RevisEval: Migliorare LLM-come-Giudice tramite Riferimenti Adattati alla Risposta
RevisEval: Improving LLM-as-a-Judge via Response-Adapted References
October 7, 2024
Autori: Qiyuan Zhang, Yufei Wang, Tiezheng YU, Yuxin Jiang, Chuhan Wu, Liangyou Li, Yasheng Wang, Xin Jiang, Lifeng Shang, Ruiming Tang, Fuyuan Lyu, Chen Ma
cs.AI
Abstract
Con significativi sforzi negli studi recenti, LLM-come-Giudice è diventato un'alternativa economica alla valutazione umana per valutare la qualità della generazione di testo in una vasta gamma di compiti. Tuttavia, rimane ancora un divario di affidabilità tra LLM-come-Giudice e la valutazione umana. Una ragione importante è la mancanza di oracoli guidati nel processo di valutazione. Motivati dal ruolo del riferimento ampiamente utilizzato nella valutazione classica del testo, introduciamo RevisEval, un nuovo paradigma di valutazione della generazione di testo tramite i riferimenti adattati alla risposta. RevisEval è guidato dall'osservazione chiave che un riferimento ideale dovrebbe mantenere la necessaria rilevanza rispetto alla risposta da valutare. In particolare, RevisEval sfrutta le capacità di revisione del testo dei grandi modelli linguistici (LLM) per revisionare in modo adattivo la risposta, trattando poi il testo revisionato come il riferimento (riferimento adattato alla risposta) per la valutazione successiva. Estesi esperimenti dimostrano che RevisEval supera i paradigmi tradizionali di valutazione senza riferimento e basati su riferimenti che utilizzano LLM-come-Giudice in una vasta gamma di compiti di generazione di linguaggio naturale e compiti di seguire istruzioni aperte. Inoltre, i nostri riferimenti adattati alla risposta possono potenziare ulteriormente le metriche di testo classiche, ad esempio BLEU e BERTScore, rispetto ai riferimenti tradizionali e persino competere con LLM-come-Giudice. È stata condotta anche un'analisi dettagliata per confermare l'efficacia di RevisEval nella riduzione del bias, l'impatto del costo inferenziale e la rilevanza del riferimento.
English
With significant efforts in recent studies, LLM-as-a-Judge has become a
cost-effective alternative to human evaluation for assessing the text
generation quality in a wide range of tasks. However, there still remains a
reliability gap between LLM-as-a-Judge and human evaluation. One important
reason is the lack of guided oracles in the evaluation process. Motivated by
the role of reference pervasively used in classic text evaluation, we introduce
RevisEval, a novel text generation evaluation paradigm via the response-adapted
references. RevisEval is driven by the key observation that an ideal reference
should maintain the necessary relevance to the response to be evaluated.
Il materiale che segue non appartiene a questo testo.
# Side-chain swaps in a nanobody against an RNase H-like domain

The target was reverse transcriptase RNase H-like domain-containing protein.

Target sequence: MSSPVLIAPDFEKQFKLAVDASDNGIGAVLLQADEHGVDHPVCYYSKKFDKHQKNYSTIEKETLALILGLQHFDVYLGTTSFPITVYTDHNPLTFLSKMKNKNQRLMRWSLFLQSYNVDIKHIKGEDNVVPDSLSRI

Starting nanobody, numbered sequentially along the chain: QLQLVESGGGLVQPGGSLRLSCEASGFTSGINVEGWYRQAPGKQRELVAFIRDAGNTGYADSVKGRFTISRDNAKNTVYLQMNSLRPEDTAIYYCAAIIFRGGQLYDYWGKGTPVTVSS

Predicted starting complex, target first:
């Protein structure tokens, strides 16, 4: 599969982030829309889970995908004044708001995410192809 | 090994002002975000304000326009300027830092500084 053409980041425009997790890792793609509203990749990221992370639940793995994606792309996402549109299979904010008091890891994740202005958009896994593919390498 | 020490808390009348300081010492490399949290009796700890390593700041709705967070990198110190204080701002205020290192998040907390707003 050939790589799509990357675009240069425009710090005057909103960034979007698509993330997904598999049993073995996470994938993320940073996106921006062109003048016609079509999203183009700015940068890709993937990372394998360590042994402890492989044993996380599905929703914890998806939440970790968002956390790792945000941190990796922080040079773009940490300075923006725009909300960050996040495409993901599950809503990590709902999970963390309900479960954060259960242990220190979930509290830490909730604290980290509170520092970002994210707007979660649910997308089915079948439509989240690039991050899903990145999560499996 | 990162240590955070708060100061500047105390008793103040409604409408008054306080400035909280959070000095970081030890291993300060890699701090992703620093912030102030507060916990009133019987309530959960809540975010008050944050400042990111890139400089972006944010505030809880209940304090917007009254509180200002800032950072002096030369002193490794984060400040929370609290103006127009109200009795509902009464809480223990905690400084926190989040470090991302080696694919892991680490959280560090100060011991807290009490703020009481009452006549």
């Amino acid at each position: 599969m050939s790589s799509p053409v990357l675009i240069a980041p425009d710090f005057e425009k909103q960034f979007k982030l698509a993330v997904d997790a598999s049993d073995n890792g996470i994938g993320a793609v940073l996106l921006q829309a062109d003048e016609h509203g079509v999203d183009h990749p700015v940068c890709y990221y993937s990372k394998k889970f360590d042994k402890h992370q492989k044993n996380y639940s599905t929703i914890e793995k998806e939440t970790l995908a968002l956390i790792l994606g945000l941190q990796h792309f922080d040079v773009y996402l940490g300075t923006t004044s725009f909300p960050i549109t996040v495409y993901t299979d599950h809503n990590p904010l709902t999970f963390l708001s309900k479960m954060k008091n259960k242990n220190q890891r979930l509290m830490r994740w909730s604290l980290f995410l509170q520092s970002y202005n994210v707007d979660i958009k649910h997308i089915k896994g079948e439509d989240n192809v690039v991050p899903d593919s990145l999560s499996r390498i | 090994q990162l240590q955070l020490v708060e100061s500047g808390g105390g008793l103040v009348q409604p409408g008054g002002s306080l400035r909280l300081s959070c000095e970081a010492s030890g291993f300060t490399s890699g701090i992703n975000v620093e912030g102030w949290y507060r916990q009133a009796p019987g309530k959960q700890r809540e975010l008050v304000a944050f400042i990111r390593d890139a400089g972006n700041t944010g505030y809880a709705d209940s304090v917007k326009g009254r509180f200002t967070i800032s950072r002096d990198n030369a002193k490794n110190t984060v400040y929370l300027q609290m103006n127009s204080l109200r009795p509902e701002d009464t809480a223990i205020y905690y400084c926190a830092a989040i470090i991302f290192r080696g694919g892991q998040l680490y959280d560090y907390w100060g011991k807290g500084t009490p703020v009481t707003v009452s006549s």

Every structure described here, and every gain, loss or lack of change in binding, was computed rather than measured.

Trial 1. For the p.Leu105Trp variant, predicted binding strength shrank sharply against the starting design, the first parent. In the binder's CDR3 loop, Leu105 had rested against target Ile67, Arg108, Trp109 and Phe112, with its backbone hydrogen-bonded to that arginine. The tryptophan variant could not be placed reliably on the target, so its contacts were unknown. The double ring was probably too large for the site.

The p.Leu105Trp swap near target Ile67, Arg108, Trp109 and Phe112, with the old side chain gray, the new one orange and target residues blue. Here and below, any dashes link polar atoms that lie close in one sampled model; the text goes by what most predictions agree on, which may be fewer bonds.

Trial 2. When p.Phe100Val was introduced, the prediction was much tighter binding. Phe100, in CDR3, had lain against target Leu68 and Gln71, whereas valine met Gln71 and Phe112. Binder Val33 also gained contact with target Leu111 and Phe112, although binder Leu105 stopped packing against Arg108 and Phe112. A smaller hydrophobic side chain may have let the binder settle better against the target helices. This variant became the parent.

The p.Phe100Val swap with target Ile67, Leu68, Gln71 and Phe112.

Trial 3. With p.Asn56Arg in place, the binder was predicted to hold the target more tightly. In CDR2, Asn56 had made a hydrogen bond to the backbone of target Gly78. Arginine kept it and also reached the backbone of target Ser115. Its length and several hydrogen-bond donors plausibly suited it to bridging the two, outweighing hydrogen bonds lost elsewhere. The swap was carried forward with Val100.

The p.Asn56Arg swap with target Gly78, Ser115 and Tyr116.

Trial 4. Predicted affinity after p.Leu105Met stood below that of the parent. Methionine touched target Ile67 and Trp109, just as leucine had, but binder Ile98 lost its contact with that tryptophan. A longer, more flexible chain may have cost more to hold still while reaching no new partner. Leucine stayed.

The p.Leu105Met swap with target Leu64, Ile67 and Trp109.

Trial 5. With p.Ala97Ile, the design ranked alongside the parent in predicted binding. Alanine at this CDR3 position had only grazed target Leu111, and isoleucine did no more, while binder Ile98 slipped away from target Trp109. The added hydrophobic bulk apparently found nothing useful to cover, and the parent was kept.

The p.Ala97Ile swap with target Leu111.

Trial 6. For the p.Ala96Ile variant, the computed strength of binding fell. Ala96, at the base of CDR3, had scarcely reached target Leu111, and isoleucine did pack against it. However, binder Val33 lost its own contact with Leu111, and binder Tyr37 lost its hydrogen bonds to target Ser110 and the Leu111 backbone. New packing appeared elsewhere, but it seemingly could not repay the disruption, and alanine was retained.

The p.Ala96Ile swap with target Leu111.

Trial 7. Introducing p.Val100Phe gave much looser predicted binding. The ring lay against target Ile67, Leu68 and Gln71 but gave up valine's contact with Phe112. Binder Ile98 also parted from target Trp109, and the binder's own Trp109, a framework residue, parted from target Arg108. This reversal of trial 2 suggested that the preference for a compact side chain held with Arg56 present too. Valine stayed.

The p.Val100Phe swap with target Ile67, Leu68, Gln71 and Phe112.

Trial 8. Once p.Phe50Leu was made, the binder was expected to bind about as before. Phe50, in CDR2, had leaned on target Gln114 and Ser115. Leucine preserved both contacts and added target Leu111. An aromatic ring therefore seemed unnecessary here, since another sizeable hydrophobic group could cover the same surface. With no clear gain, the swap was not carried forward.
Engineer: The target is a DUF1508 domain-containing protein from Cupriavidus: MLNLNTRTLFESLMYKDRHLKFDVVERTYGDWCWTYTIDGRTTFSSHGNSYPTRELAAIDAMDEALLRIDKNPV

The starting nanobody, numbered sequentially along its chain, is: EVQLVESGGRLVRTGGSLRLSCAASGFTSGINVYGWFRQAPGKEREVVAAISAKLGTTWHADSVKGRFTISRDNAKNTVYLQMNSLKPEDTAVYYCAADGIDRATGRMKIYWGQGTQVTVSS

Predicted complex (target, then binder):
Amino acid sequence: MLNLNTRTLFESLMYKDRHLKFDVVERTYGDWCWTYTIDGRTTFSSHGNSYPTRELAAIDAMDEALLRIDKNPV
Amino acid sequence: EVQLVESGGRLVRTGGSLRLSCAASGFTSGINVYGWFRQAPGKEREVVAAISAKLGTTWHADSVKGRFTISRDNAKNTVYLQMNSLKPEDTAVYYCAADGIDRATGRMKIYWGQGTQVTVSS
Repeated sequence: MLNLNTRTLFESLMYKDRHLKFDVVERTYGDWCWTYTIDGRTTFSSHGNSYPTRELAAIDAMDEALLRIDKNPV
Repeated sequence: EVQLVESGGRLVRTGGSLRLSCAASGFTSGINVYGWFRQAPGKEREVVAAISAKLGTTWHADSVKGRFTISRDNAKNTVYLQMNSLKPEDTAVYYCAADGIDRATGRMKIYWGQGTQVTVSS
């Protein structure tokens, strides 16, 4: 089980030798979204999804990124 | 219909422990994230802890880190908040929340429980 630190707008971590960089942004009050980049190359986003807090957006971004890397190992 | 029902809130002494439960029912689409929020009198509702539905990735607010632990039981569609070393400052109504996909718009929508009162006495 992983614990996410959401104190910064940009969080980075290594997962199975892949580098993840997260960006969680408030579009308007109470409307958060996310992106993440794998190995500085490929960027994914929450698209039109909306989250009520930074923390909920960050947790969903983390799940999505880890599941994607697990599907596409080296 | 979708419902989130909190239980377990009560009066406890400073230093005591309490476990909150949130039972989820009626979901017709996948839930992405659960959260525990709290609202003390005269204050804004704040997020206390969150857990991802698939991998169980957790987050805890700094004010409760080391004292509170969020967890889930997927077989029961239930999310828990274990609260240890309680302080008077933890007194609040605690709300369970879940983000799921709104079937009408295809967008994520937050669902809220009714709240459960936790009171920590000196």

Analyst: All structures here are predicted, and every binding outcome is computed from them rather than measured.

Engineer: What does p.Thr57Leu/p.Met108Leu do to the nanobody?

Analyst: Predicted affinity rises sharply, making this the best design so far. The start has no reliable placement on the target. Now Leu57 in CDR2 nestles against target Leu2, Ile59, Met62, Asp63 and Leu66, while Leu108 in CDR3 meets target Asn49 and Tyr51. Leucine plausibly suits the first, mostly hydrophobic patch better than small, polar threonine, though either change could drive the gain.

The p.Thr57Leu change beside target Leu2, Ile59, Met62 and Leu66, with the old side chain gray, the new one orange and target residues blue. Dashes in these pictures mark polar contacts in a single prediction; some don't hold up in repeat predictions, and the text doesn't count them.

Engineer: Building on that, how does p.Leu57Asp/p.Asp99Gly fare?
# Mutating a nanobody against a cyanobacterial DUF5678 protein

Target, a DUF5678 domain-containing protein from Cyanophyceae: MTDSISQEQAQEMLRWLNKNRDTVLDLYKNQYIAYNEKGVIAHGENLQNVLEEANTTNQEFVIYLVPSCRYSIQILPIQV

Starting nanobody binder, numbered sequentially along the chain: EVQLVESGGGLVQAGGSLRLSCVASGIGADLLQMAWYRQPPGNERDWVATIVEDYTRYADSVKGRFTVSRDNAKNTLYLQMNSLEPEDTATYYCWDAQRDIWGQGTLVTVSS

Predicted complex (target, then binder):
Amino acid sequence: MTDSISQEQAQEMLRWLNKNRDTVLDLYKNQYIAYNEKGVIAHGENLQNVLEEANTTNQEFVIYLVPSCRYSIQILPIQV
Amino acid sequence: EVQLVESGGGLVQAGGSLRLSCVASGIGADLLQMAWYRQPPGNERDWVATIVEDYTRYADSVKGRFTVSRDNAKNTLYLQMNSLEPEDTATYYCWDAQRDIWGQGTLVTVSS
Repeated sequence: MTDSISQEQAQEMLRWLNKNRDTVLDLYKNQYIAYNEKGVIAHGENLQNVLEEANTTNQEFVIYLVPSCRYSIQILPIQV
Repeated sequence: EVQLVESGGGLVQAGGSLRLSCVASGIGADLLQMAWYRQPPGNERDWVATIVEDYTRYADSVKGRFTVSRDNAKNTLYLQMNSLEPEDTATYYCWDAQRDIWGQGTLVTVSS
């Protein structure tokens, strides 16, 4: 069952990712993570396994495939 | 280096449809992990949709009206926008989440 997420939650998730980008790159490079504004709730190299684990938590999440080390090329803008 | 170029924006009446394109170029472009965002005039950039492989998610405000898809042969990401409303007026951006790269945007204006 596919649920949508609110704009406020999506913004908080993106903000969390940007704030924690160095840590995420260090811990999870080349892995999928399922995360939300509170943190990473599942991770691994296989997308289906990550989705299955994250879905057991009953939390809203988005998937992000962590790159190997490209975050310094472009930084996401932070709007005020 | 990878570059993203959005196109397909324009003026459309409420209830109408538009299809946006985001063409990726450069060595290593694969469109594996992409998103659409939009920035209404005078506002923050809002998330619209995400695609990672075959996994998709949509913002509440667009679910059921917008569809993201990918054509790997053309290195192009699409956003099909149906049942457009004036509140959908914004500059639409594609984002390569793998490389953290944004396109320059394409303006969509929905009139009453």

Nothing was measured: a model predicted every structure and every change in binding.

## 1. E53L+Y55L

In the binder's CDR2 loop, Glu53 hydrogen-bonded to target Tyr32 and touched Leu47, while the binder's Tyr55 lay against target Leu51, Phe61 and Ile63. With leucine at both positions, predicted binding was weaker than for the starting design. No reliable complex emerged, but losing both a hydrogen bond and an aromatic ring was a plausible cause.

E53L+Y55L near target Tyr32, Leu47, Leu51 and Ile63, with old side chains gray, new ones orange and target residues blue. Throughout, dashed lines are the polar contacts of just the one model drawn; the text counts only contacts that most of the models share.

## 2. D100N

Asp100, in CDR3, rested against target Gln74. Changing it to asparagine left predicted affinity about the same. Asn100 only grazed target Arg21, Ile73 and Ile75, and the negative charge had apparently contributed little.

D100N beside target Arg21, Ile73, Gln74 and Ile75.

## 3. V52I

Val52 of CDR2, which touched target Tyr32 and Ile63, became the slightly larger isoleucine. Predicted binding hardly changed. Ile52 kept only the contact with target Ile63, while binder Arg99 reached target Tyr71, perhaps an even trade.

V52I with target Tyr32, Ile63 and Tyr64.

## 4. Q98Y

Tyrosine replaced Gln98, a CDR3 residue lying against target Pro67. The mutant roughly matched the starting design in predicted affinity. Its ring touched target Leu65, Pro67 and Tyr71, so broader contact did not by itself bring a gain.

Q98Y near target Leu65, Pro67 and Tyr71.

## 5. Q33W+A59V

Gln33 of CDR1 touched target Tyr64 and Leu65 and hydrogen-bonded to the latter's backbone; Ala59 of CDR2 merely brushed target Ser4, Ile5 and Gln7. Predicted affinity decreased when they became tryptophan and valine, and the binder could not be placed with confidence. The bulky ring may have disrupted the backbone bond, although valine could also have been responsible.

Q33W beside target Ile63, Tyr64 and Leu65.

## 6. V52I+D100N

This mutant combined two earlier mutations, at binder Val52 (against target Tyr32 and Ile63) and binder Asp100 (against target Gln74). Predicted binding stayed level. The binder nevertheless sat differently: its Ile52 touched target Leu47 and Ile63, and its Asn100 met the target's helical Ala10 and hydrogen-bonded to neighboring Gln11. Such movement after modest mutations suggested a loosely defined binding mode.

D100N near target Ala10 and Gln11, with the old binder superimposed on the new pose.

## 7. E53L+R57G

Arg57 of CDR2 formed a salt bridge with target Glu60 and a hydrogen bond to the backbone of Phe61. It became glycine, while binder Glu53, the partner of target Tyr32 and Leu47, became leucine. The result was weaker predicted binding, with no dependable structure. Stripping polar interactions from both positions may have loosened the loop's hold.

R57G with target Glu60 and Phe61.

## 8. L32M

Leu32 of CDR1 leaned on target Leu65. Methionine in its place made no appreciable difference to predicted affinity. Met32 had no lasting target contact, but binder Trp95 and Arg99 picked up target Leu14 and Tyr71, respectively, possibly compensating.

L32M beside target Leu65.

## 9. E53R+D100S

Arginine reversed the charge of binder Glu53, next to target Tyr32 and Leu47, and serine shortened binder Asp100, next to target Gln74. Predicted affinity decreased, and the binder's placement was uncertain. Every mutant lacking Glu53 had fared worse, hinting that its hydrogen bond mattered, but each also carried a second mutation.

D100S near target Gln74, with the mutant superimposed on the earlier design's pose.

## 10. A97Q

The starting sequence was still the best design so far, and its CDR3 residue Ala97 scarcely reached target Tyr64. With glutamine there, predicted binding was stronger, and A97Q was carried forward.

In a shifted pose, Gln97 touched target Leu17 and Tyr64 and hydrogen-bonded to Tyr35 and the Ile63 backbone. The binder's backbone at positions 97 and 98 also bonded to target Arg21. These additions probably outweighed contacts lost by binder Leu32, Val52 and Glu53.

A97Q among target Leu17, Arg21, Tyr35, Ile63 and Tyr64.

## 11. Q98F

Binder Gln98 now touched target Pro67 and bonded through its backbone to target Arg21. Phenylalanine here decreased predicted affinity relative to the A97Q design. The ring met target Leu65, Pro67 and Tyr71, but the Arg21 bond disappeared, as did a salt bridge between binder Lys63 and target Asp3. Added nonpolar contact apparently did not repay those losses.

Specifically, RevisEval leverages the text revision capabilities of large
language models (LLMs) to adaptively revise the response, then treat the
revised text as the reference (response-adapted reference) for the subsequent
evaluation. Extensive experiments demonstrate that RevisEval outperforms
traditional reference-free and reference-based evaluation paradigms that use
LLM-as-a-Judge across NLG tasks and open-ended instruction-following tasks.
More importantly, our response-adapted references can further boost the
classical text metrics, e.g., BLEU and BERTScore, compared to traditional
references and even rival the LLM-as-a-Judge. A detailed analysis is also
conducted to confirm RevisEval's effectiveness in bias reduction, the impact of
inference cost, and reference relevance.